This project examines the individual and structural factors that underlie a person's decision to vote. Prior research has made it clear that demographics affect how likely a person is to vote, and that increasing the costs associated with voting makes a person less likely to vote. The project constructs a new theory of voter turnout that merges these two findings, arguing that demographics determine political resources (including political knowledge and civic skills), which in turn determine whether a person is able to overcome the voting costs placed on him or her.

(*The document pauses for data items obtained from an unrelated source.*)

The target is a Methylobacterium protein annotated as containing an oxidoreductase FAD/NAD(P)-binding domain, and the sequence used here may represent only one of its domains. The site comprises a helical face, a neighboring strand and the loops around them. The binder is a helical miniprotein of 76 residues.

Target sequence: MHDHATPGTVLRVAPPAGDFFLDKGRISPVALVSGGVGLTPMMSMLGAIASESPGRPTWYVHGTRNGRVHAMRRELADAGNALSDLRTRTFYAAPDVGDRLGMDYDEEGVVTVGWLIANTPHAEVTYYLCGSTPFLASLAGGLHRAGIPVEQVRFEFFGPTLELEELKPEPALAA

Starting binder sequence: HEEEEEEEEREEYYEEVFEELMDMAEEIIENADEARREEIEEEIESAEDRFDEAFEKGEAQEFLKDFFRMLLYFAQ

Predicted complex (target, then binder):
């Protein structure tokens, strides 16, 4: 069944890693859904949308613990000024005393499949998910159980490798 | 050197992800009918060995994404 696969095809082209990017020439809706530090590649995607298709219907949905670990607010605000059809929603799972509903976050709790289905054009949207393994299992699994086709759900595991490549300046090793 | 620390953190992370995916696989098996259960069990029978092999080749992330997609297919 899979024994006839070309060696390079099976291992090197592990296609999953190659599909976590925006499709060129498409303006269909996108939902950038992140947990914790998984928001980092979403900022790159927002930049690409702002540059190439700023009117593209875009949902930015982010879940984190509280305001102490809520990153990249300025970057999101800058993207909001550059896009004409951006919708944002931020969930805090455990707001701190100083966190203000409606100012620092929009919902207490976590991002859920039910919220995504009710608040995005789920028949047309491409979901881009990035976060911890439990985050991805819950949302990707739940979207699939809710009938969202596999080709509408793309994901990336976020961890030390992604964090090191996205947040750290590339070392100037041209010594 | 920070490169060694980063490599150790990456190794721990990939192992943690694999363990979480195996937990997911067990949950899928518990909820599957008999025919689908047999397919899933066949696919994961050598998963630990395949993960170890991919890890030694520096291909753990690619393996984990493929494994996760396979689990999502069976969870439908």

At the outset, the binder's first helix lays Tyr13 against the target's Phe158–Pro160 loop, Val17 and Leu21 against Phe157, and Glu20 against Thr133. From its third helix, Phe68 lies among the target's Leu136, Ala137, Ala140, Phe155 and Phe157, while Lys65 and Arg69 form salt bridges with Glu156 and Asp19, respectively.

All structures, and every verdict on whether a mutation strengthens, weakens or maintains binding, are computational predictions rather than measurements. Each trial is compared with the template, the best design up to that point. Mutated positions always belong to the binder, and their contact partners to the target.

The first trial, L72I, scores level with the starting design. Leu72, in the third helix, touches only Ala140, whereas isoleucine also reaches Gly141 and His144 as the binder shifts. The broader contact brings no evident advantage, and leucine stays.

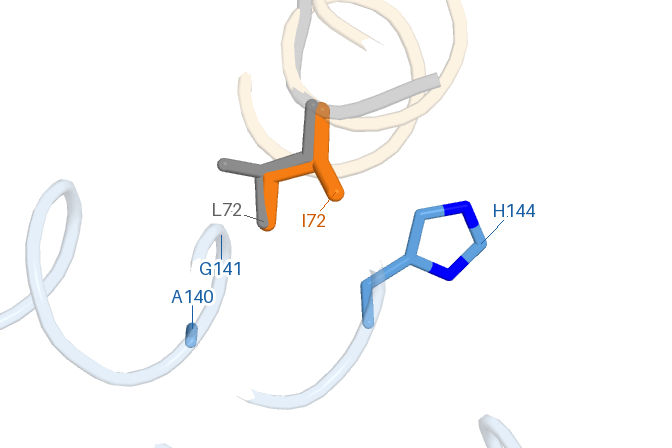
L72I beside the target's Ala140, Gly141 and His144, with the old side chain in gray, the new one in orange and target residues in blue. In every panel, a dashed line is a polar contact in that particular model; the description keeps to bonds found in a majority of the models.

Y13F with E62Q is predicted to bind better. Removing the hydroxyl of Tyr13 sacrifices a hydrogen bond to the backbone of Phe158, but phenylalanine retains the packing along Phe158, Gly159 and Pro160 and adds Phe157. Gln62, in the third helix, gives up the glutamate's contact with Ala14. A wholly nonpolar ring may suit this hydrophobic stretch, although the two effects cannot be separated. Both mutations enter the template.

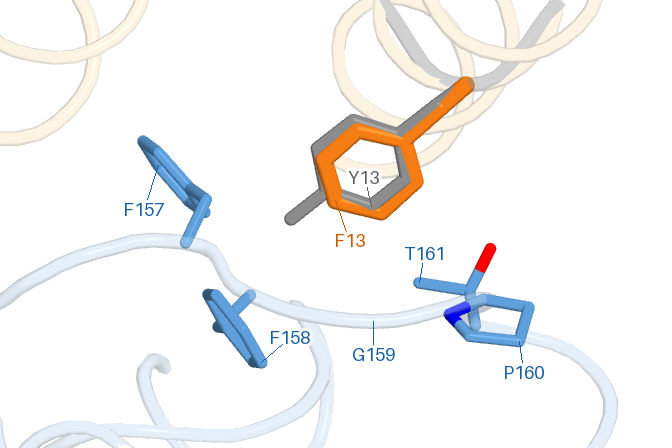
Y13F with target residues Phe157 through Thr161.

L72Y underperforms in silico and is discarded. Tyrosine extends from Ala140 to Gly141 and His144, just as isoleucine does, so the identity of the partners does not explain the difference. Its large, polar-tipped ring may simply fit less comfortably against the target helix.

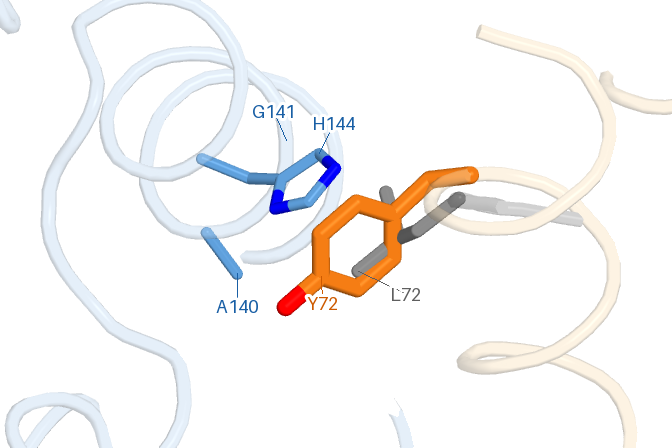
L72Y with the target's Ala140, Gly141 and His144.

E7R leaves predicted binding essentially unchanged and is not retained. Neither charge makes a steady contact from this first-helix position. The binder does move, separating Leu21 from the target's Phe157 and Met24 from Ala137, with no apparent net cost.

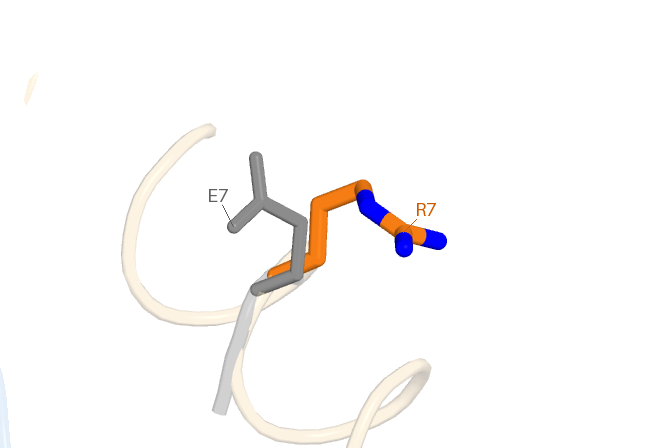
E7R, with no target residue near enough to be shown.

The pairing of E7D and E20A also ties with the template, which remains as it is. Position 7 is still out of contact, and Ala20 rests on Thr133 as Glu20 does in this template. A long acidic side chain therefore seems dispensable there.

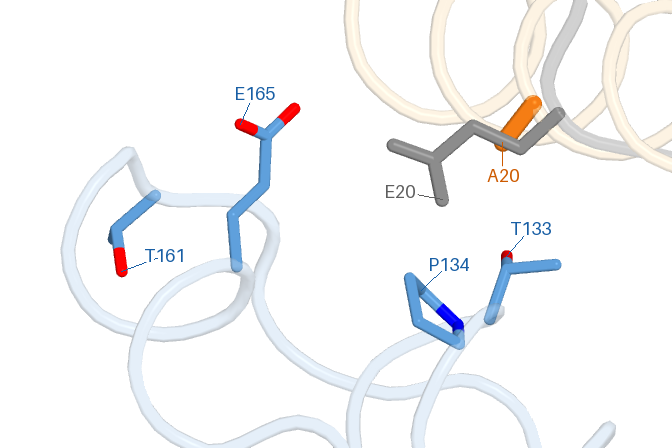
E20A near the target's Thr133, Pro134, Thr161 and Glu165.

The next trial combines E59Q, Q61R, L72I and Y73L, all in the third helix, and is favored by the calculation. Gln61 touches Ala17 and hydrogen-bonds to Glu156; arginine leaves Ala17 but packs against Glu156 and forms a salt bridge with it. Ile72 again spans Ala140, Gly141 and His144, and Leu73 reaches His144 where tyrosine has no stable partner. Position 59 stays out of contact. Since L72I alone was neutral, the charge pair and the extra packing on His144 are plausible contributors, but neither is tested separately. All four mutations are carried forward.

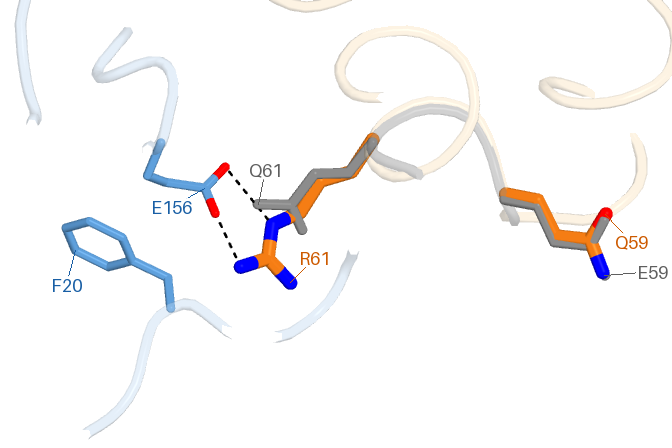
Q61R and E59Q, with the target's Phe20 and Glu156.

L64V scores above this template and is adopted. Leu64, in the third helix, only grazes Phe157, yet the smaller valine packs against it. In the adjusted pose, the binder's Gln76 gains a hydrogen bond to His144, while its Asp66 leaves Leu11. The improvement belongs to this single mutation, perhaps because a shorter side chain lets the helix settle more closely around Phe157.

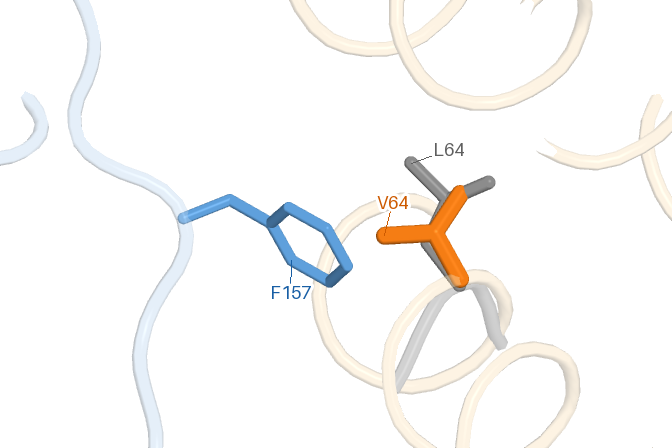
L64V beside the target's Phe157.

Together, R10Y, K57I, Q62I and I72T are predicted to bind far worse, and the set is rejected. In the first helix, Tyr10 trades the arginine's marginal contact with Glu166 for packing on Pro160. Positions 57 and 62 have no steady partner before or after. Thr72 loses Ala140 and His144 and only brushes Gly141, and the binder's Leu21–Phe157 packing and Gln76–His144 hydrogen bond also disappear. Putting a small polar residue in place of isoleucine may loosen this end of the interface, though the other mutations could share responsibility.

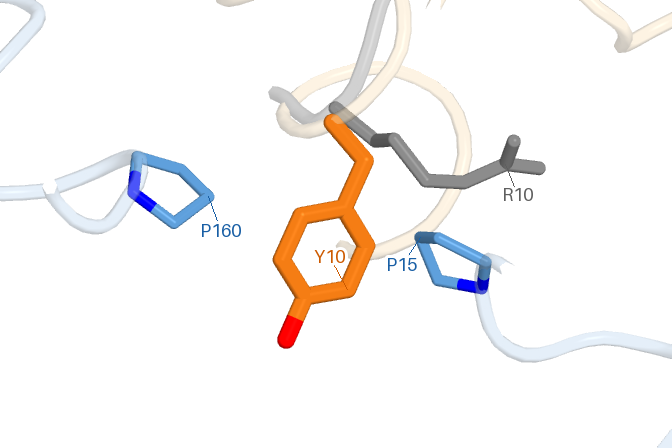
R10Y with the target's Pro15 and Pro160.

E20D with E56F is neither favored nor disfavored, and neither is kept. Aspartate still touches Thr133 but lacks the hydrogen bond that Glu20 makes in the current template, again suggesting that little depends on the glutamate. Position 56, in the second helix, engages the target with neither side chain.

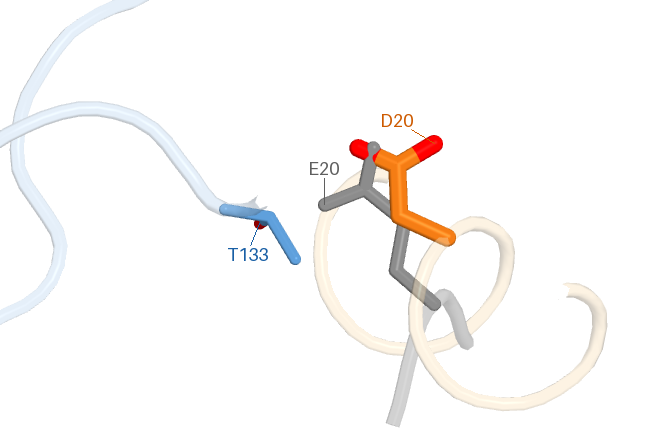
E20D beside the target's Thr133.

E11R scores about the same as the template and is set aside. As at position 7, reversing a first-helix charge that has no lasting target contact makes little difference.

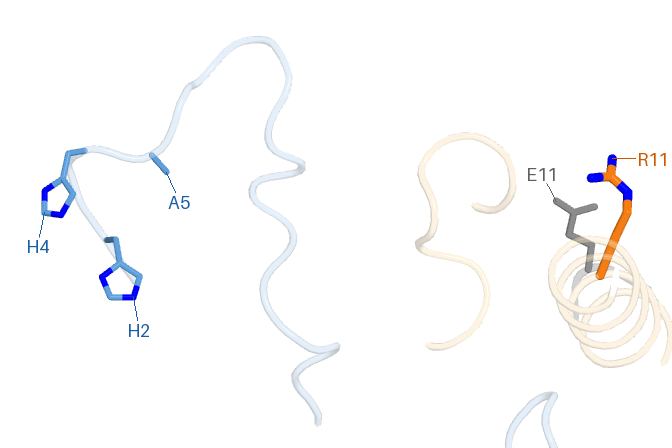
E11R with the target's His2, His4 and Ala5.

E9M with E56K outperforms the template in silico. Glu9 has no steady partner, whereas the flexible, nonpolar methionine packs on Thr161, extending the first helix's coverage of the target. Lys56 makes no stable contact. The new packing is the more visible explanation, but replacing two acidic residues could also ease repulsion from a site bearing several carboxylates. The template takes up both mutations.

The project's intellectual merit is associated with its advances in theory and empirical research on voting. The project develops statistical models that test the interaction between demographics and voting costs to observe how voting costs differentially affect people based on their demographic characteristics. These models will account for demographics, the voting costs voters face, community characteristics, and the campaign environment. The project will provide insight into the costs that voters face and identify which types of voters are overburdened with voting costs and how turnout among these groups can be made more representative. The research examines voting costs that have received little attention in prior research, and incorporates several voting costs in the same model to discover precisely which costs are posing the greatest threat to turnout.
Studying voter turnout is of great importance because the people who vote tend to have more influence in matters of policy and government than those who do not vote. Voters have been shown to have different policy concerns than non-voters. If certain people routinely abstain from voting because the costs are too high, they may not be adequately represented in local, state, and federal government. This could leave segments of the population under-represented.